4. Use standard references and resources, both print and electronic, from disciplinary and career areas as resources in investigation, formulating, and solving problems in disciplinary and career contexts.
5. Use measurable attributes of objects and the units, systems, and processes of measurement in disciplinary and career contexts.
6. Apply appropriate techniques, tools, and formulas to determine measurements in disciplinary and career contexts.
7. Use and develop formulas for applied situations in disciplinary and career contexts.
8. Use proportions, ratios, and percents in disciplinary and career contexts.
9. Analyze characteristics and properties of two- and three-dimensional geometric shapes and develop mathematical arguments about geometric relationships as they apply in disciplinary and career contexts.
10. Specify locations and describe spatial relationships using coordinate geometry and other representational systems in disciplinary and career contexts.
11. Apply transformations and use symmetry to analyze situations in disciplinary and career contexts.
12. Formulate questions in disciplinary and career contexts that can be addressed with data and collect, organize, and display relevant data to answer them.
13. Select and use appropriate statistical methods to analyze data in disciplinary and career contexts.
14. Develop and evaluate inferences and predictions that are based on data in disciplinary and career contexts.
15. Understand and apply basic concepts of probability in disciplinary and career contexts.

We blend occupational and academic contexts in this class, as you can see from these outcomes.  As you would expect, some outcomes are emphasized more than others.  Proportionality and percents are very important in the class; functions are emphasized using a variety of representations.

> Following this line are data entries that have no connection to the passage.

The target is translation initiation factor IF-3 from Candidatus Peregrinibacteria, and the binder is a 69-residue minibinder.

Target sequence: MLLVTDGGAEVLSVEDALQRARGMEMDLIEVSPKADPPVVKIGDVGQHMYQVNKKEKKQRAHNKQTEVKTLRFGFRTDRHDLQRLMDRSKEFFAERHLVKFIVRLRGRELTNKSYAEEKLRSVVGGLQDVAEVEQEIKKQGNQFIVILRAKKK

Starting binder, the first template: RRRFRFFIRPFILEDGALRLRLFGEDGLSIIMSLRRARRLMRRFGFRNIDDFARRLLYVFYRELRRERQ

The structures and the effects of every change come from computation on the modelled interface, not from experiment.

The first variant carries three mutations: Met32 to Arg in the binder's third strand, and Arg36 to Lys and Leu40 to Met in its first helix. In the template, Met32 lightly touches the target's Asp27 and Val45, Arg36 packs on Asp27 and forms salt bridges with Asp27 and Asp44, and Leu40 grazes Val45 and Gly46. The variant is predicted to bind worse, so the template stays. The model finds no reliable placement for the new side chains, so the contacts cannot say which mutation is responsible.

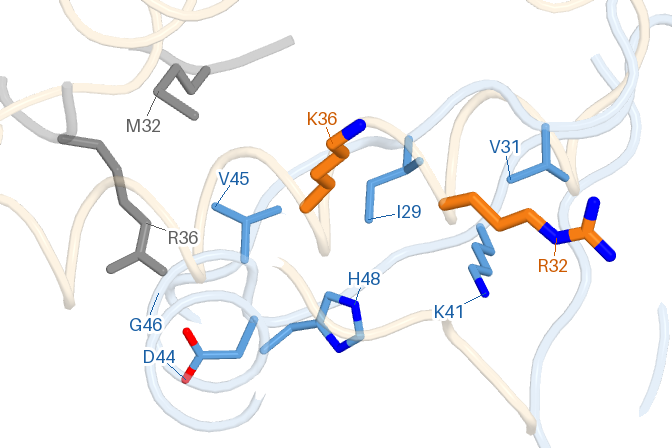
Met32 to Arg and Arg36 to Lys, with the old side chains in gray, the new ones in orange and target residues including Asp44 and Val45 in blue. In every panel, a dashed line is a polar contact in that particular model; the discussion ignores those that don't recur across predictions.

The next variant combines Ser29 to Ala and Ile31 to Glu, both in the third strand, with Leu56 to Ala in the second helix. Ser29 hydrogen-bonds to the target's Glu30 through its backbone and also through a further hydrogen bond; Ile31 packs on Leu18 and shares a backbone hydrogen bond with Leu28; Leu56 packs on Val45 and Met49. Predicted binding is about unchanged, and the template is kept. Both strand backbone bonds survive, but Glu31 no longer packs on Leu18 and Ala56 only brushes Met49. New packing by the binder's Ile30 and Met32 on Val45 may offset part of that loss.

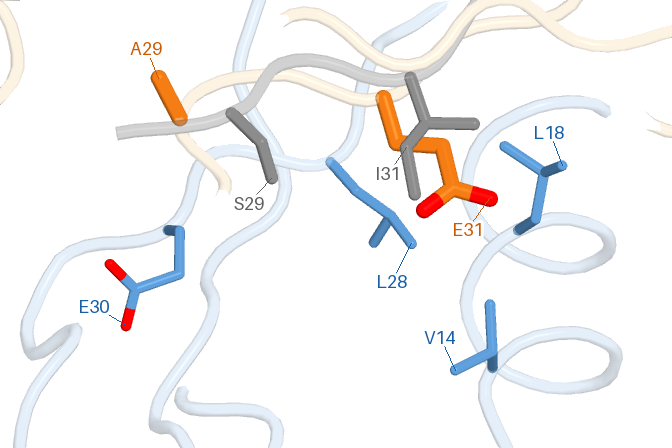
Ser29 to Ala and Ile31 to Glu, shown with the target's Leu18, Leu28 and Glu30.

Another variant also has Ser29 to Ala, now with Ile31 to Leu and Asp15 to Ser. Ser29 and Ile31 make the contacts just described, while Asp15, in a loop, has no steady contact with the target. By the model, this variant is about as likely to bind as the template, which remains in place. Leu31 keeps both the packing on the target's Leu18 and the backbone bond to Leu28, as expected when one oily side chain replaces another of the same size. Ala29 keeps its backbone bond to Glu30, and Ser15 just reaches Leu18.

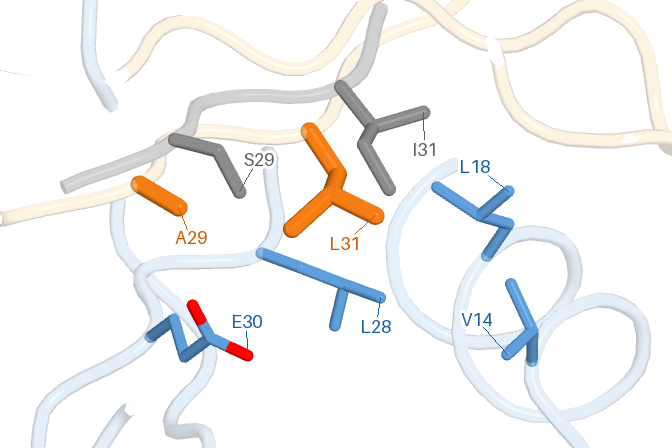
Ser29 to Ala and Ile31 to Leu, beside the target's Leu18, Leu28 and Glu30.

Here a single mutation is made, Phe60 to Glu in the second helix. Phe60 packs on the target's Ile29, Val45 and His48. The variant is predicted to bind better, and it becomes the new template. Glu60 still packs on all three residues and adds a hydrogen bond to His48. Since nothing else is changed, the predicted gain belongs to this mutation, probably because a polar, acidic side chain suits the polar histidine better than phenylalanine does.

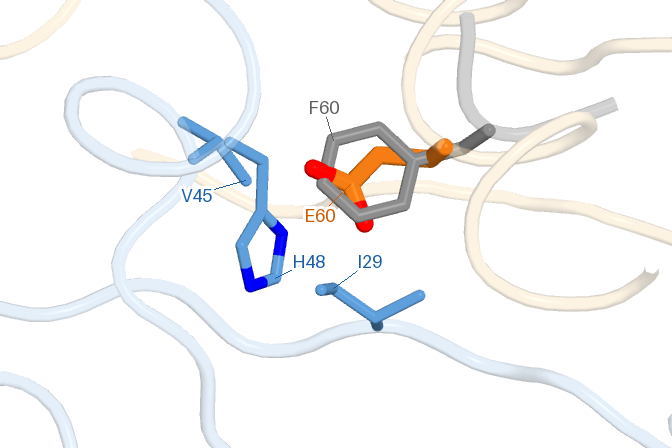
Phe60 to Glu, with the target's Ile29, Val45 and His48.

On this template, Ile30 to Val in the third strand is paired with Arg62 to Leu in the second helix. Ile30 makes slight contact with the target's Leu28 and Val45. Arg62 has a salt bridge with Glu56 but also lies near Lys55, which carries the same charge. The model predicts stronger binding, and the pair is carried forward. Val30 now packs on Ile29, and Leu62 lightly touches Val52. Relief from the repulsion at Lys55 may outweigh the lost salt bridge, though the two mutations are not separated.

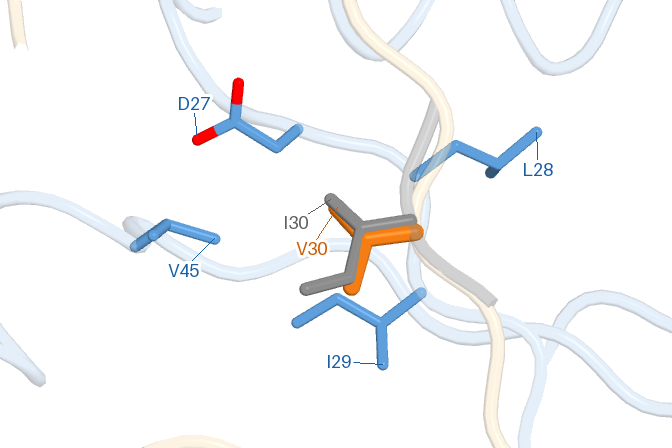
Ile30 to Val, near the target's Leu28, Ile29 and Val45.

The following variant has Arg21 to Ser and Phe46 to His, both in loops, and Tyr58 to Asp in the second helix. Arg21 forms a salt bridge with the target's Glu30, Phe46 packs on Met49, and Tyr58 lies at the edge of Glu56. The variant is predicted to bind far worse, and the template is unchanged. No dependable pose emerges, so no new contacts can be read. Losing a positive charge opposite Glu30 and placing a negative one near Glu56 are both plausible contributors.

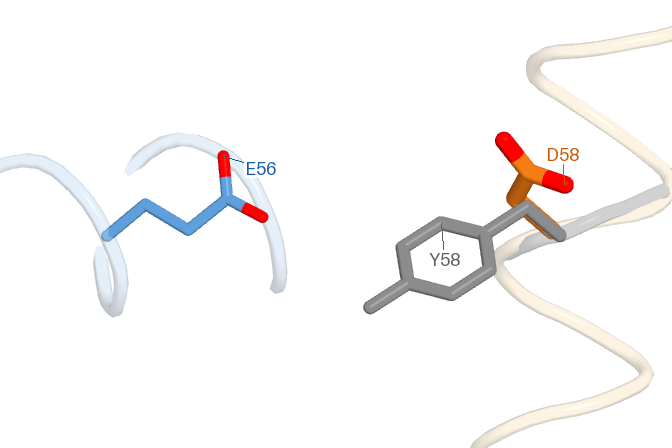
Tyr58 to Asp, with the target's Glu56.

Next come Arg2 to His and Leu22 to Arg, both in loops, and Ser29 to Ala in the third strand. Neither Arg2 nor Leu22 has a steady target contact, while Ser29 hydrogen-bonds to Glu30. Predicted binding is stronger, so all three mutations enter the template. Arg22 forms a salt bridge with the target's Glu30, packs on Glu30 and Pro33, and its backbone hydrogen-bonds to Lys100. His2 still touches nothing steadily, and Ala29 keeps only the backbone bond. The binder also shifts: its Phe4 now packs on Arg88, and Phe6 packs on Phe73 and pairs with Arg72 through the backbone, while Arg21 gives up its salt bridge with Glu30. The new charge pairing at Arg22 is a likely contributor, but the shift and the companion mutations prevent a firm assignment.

When I teach this course, I organize the content in these units:

1. Quantities and Geometry
   Converting units (linear, area and volume) and dimensional analysis; significant digits; scientific notation; geometry (2D and 3D) applied to objects, including compound objects (2D).
2. Percents and Finance
   Growth and decay to algebraic statements; relative change; interest; savings plan balance; savings plan payment; loan payment.
3. Statistics
   Concepts (population, sample, bias, hypotheses, significance); confidence interval; measures of center; distributions (concepts — symmetry, variation); communicating statistical information (frequency tables, bar graphs, histograms, line charts, 5-number summary).
4. Probability
   Calculating outcomes; basic probability; sequences of events (independent and dependent); at least once probability; counting formulas (sequences, permutations, combinations)
5. Functions and Models
   Linear and exponential models; writing models from verbal statements; solving for parameters (finding slope and y-intercept in context, finding multiplier and starting value in context); doubling time and half life; logistic growth; solving exponential equations numerically; graphing linear and exponential functions (including creating scales for axes).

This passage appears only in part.